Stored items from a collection
::::
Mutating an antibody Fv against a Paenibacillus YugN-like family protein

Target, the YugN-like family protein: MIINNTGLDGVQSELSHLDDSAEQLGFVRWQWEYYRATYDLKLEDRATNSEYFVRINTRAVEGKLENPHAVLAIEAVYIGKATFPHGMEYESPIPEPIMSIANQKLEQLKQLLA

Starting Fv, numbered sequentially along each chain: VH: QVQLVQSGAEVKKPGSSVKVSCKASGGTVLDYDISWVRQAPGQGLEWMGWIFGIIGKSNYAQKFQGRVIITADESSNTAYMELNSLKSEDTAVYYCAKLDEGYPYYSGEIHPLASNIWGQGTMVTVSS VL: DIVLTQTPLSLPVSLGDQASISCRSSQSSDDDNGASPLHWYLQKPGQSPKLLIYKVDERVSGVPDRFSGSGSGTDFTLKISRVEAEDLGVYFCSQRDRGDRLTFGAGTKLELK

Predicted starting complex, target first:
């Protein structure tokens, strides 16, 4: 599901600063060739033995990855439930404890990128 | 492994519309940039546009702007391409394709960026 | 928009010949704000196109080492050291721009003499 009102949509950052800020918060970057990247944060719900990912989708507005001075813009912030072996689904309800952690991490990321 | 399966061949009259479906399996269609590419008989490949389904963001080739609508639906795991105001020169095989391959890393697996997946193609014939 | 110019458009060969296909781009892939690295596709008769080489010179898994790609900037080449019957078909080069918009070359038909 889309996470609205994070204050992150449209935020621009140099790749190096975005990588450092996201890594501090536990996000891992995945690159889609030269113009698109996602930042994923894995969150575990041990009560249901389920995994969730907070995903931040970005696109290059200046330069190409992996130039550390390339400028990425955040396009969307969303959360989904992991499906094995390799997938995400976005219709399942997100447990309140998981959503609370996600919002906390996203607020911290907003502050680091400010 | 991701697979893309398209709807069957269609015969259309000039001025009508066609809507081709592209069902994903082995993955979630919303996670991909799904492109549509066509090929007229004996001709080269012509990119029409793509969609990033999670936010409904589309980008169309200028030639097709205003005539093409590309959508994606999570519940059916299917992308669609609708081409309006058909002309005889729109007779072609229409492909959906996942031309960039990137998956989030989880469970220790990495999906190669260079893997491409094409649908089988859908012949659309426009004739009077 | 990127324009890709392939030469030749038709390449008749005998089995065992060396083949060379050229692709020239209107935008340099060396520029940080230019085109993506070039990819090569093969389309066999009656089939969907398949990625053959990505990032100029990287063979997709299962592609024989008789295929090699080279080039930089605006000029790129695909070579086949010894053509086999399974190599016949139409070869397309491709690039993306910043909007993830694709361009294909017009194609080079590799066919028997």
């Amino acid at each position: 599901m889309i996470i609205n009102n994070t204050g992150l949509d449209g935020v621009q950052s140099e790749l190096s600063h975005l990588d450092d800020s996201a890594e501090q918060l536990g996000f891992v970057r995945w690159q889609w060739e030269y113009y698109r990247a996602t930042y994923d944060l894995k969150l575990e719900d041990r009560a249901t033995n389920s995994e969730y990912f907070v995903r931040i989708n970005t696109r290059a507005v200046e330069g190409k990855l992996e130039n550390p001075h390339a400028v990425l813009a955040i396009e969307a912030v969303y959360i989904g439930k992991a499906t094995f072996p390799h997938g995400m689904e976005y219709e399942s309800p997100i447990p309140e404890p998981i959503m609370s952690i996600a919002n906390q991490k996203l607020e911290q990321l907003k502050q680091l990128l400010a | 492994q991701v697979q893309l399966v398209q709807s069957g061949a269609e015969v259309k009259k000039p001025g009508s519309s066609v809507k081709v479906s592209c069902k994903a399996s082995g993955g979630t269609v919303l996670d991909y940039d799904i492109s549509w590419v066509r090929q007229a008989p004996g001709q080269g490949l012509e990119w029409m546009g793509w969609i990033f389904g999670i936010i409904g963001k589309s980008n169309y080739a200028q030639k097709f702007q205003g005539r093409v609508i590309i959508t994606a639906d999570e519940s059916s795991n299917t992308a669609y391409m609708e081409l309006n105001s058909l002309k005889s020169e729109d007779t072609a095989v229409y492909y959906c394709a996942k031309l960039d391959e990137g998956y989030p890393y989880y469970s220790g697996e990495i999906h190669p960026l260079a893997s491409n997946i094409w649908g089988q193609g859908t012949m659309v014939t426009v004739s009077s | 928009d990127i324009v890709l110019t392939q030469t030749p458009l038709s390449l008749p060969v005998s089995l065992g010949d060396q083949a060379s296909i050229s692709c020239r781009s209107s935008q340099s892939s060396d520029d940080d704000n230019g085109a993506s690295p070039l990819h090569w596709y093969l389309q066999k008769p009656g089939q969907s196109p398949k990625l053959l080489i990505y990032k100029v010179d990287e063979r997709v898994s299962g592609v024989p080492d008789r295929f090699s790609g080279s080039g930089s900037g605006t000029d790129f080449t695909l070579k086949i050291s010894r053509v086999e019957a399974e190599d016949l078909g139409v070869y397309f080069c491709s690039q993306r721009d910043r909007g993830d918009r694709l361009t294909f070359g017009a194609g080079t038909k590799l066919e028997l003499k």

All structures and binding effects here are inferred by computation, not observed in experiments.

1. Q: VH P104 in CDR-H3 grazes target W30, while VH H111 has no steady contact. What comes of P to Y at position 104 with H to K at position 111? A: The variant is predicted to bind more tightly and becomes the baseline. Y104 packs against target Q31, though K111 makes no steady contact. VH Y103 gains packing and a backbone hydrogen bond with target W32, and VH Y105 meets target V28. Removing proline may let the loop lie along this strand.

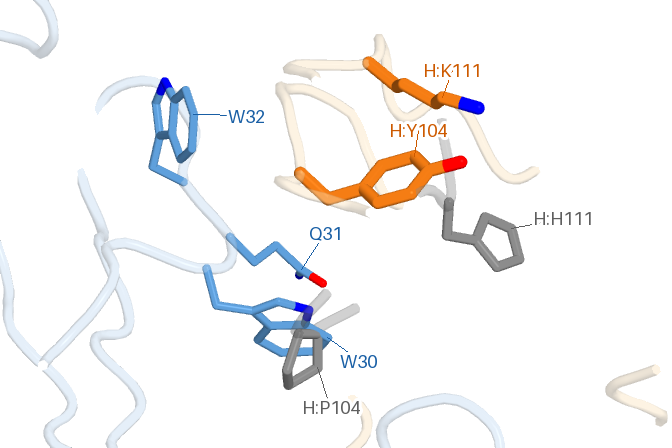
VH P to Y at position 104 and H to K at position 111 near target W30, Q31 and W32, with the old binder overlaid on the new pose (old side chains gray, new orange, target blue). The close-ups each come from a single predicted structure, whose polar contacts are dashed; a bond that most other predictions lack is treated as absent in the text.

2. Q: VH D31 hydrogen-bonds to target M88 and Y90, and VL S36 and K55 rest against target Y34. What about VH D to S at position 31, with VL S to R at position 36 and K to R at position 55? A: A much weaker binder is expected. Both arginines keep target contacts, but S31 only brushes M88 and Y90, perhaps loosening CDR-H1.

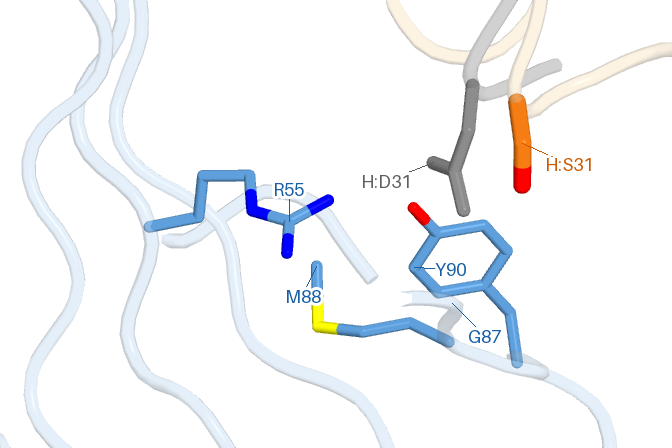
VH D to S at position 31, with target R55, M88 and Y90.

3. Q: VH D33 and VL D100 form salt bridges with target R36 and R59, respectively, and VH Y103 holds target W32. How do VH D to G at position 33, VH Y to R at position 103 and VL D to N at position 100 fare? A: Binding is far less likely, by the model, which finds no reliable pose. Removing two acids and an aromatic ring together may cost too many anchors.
::::
■ **PROBLEM TO SOLVE**: Output every record above word for word, omitting any pictures they contain.

■ **OUTPUT OF THE EXERCISE**:
Mutating an antibody Fv against a Paenibacillus YugN-like family protein

Target, the YugN-like family protein: MIINNTGLDGVQSELSHLDDSAEQLGFVRWQWEYYRATYDLKLEDRATNSEYFVRINTRAVEGKLENPHAVLAIEAVYIGKATFPHGMEYESPIPEPIMSIANQKLEQLKQLLA

Starting Fv, numbered sequentially along each chain: VH: QVQLVQSGAEVKKPGSSVKVSCKASGGTVLDYDISWVRQAPGQGLEWMGWIFGIIGKSNYAQKFQGRVIITADESSNTAYMELNSLKSEDTAVYYCAKLDEGYPYYSGEIHPLASNIWGQGTMVTVSS VL: DIVLTQTPLSLPVSLGDQASISCRSSQSSDDDNGASPLHWYLQKPGQSPKLLIYKVDERVSGVPDRFSGSGSGTDFTLKISRVEAEDLGVYFCSQRDRGDRLTFGAGTKLELK

Predicted starting complex, target first:
């Protein structure tokens, strides 16, 4: 599901600063060739033995990855439930404890990128 | 492994519309940039546009702007391409394709960026 | 928009010949704000196109080492050291721009003499 009102949509950052800020918060970057990247944060719900990912989708507005001075813009912030072996689904309800952690991490990321 | 399966061949009259479906399996269609590419008989490949389904963001080739609508639906795991105001020169095989391959890393697996997946193609014939 | 110019458009060969296909781009892939690295596709008769080489010179898994790609900037080449019957078909080069918009070359038909 889309996470609205994070204050992150449209935020621009140099790749190096975005990588450092996201890594501090536990996000891992995945690159889609030269113009698109996602930042994923894995969150575990041990009560249901389920995994969730907070995903931040970005696109290059200046330069190409992996130039550390390339400028990425955040396009969307969303959360989904992991499906094995390799997938995400976005219709399942997100447990309140998981959503609370996600919002906390996203607020911290907003502050680091400010 | 991701697979893309398209709807069957269609015969259309000039001025009508066609809507081709592209069902994903082995993955979630919303996670991909799904492109549509066509090929007229004996001709080269012509990119029409793509969609990033999670936010409904589309980008169309200028030639097709205003005539093409590309959508994606999570519940059916299917992308669609609708081409309006058909002309005889729109007779072609229409492909959906996942031309960039990137998956989030989880469970220790990495999906190669260079893997491409094409649908089988859908012949659309426009004739009077 | 990127324009890709392939030469030749038709390449008749005998089995065992060396083949060379050229692709020239209107935008340099060396520029940080230019085109993506070039990819090569093969389309066999009656089939969907398949990625053959990505990032100029990287063979997709299962592609024989008789295929090699080279080039930089605006000029790129695909070579086949010894053509086999399974190599016949139409070869397309491709690039993306910043909007993830694709361009294909017009194609080079590799066919028997």
């Amino acid at each position: 599901m889309i996470i609205n009102n994070t204050g992150l949509d449209g935020v621009q950052s140099e790749l190096s600063h975005l990588d450092d800020s996201a890594e501090q918060l536990g996000f891992v970057r995945w690159q889609w060739e030269y113009y698109r990247a996602t930042y994923d944060l894995k969150l575990e719900d041990r009560a249901t033995n389920s995994e969730y990912f907070v995903r931040i989708n970005t696109r290059a507005v200046e330069g190409k990855l992996e130039n550390p001075h390339a400028v990425l813009a955040i396009e969307a912030v969303y959360i989904g439930k992991a499906t094995f072996p390799h997938g995400m689904e976005y219709e399942s309800p997100i447990p309140e404890p998981i959503m609370s952690i996600a919002n906390q991490k996203l607020e911290q990321l907003k502050q680091l990128l400010a | 492994q991701v697979q893309l399966v398209q709807s069957g061949a269609e015969v259309k009259k000039p001025g009508s519309s066609v809507k081709v479906s592209c069902k994903a399996s082995g993955g979630t269609v919303l996670d991909y940039d799904i492109s549509w590419v066509r090929q007229a008989p004996g001709q080269g490949l012509e990119w029409m546009g793509w969609i990033f389904g999670i936010i409904g963001k589309s980008n169309y080739a200028q030639k097709f702007q205003g005539r093409v609508i590309i959508t994606a639906d999570e519940s059916s795991n299917t992308a669609y391409m609708e081409l309006n105001s058909l002309k005889s020169e729109d007779t072609a095989v229409y492909y959906c394709a996942k031309l960039d391959e990137g998956y989030p890393y989880y469970s220790g697996e990495i999906h190669p960026l260079a893997s491409n997946i094409w649908g089988q193609g859908t012949m659309v014939t426009v004739s009077s | 928009d990127i324009v890709l110019t392939q030469t030749p458009l038709s390449l008749p060969v005998s089995l065992g010949d060396q083949a060379s296909i050229s692709c020239r781009s209107s935008q340099s892939s060396d520029d940080d704000n230019g085109a993506s690295p070039l990819h090569w596709y093969l389309q066999k008769p009656g089939q969907s196109p398949k990625l053959l080489i990505y990032k100029v010179d990287e063979r997709v898994s299962g592609v024989p080492d008789r295929f090699s790609g080279s080039g930089s900037g605006t000029d790129f080449t695909l070579k086949i050291s010894r053509v086999e019957a399974e190599d016949l078909g139409v070869y397309f080069c491709s690039q993306r721009d910043r909007g993830d918009r694709l361009t294909f070359g017009a194609g080079t038909k590799l066919e028997l003499k």

All structures and binding effects here are inferred by computation, not observed in experiments.

1. Q: VH P104 in CDR-H3 grazes target W30, while VH H111 has no steady contact. What comes of P to Y at position 104 with H to K at position 111? A: The variant is predicted to bind more tightly and becomes the baseline. Y104 packs against target Q31, though K111 makes no steady contact. VH Y103 gains packing and a backbone hydrogen bond with target W32, and VH Y105 meets target V28. Removing proline may let the loop lie along this strand.

VH P to Y at position 104 and H to K at position 111 near target W30, Q31 and W32, with the old binder overlaid on the new pose (old side chains gray, new orange, target blue). The close-ups each come from a single predicted structure, whose polar contacts are dashed; a bond that most other predictions lack is treated as absent in the text.

2. Q: VH D31 hydrogen-bonds to target M88 and Y90, and VL S36 and K55 rest against target Y34. What about VH D to S at position 31, with VL S to R at position 36 and K to R at position 55? A: A much weaker binder is expected. Both arginines keep target contacts, but S31 only brushes M88 and Y90, perhaps loosening CDR-H1.

VH D to S at position 31, with target R55, M88 and Y90.

3. Q: VH D33 and VL D100 form salt bridges with target R36 and R59, respectively, and VH Y103 holds target W32. How do VH D to G at position 33, VH Y to R at position 103 and VL D to N at position 100 fare? A: Binding is far less likely, by the model, which finds no reliable pose. Removing two acids and an aromatic ring together may cost too many anchors.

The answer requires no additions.